Its fate within his own campaign, though, remains unresolved. Campaign work hours are notoriously hard to plan out and predict, which is one of the reasons three current presidential hopefuls’ staffs — including Sen. Elizabeth Warren’s and former Housing and Urban Development secretary Julián Castro’s — have unionized and others down the ballot have done the same.
A source directly connected to the ongoing negotiations between the Sanders campaign and the union representing his field staff, the United Food and Commercial Workers Local 400, confirmed to CNN on Friday that the two sides are actively negotiating staffers’ pay scale within the confines of the collective bargaining agreement agreed to in early May.
“Political campaigns are cause-driven and because there is always more work that can be done, staffers are typically worked to the bone,” Local 400 President Mark P. Federici said back on May 8, after their contract was ratified. “But it doesn’t have to be this way. Even political work must be subject to minimum standards. I congratulate our members on the Bernie Sanders campaign for making their own revolution.”
But the details revealed on Thursday night underscore the difficulties that have made the unionization of political campaigns so difficult, and unusual, for so many years.

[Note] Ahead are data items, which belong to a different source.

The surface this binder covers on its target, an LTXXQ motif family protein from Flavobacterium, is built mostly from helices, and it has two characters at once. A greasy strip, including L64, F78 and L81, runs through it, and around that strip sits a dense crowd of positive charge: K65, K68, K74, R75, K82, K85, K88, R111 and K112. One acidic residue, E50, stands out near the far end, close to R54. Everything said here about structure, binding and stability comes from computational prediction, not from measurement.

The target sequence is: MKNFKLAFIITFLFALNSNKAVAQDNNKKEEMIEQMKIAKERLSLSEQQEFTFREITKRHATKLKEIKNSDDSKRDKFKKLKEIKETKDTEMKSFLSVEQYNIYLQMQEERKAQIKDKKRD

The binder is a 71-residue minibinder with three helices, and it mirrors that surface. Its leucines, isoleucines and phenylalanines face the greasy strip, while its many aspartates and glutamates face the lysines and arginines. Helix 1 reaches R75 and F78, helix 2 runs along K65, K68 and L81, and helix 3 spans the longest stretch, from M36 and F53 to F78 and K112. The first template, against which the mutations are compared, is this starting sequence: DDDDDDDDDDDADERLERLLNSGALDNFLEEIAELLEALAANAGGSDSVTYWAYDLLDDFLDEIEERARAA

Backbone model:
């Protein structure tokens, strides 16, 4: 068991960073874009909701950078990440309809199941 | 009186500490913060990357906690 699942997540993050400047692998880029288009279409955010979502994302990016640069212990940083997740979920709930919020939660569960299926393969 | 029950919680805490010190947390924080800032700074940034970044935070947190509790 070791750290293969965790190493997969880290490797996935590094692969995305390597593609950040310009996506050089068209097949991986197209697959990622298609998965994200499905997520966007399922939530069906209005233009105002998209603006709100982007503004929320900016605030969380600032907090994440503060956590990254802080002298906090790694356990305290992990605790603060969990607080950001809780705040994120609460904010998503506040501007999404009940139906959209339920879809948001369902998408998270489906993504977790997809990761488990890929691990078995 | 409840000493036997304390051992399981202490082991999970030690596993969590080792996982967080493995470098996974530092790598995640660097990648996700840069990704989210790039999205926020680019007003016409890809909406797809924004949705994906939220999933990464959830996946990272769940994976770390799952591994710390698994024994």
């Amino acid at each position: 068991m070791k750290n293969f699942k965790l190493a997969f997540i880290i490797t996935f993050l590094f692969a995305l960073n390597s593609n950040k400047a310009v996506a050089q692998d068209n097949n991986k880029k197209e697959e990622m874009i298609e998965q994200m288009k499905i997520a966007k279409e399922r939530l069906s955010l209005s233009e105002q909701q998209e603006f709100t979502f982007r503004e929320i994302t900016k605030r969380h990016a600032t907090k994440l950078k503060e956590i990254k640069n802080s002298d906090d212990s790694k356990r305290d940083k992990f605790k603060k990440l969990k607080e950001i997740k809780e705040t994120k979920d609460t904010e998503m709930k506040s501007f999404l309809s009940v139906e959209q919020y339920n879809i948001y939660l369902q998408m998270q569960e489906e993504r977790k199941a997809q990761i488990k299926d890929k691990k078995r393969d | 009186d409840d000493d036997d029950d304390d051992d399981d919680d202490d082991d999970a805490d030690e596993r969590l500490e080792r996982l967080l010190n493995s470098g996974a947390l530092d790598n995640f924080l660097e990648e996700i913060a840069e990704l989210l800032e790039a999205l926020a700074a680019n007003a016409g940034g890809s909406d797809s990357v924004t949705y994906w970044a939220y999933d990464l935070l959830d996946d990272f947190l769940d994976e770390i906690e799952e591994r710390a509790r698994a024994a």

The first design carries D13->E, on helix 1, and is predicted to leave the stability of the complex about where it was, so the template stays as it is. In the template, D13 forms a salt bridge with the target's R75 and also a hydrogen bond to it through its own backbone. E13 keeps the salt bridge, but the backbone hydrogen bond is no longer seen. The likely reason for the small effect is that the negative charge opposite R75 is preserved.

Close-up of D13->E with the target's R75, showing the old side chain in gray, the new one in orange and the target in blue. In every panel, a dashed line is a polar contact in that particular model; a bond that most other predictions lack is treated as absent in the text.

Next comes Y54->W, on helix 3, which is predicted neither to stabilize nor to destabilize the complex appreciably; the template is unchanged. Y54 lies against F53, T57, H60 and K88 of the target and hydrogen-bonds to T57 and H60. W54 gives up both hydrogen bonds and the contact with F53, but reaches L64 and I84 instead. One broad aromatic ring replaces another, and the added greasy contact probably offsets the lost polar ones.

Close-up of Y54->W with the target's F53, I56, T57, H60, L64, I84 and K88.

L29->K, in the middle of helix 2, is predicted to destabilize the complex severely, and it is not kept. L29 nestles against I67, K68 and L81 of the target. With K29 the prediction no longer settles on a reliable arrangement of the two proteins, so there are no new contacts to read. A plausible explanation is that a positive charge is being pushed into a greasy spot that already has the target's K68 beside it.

Still, Sanders has been supportive of the effort and the campaign voluntarily recognized staffers’ bargaining unit.
“We cannot just support unions with words, we must back it up with actions,” he tweeted back in March. “On this campaign and when we are in the White House, we are going to make it easier for people to join unions, not harder.”
Sources from both the campaign and the union confirmed that the collective bargaining agreement, ratified in May, set a base pay rate for field staff at $36,000 a year. That salary works out to under $15 and hour based on the 60-hour work week. But in addition to the pay scale, the CBA also provides full health insurance without a premium, mental health benefits, parental leave options, a gas card for use while on the job and other options not traditionally available to low-level campaign staff.
Additionally, the CBA also has a provision within the union construct called “Labor Committees,” which allows for rank-and-file members to serve as part of a democratic process allowing them to raise concerns about various issues. That includes pay, but could also be housing options, workplace environment and benefits.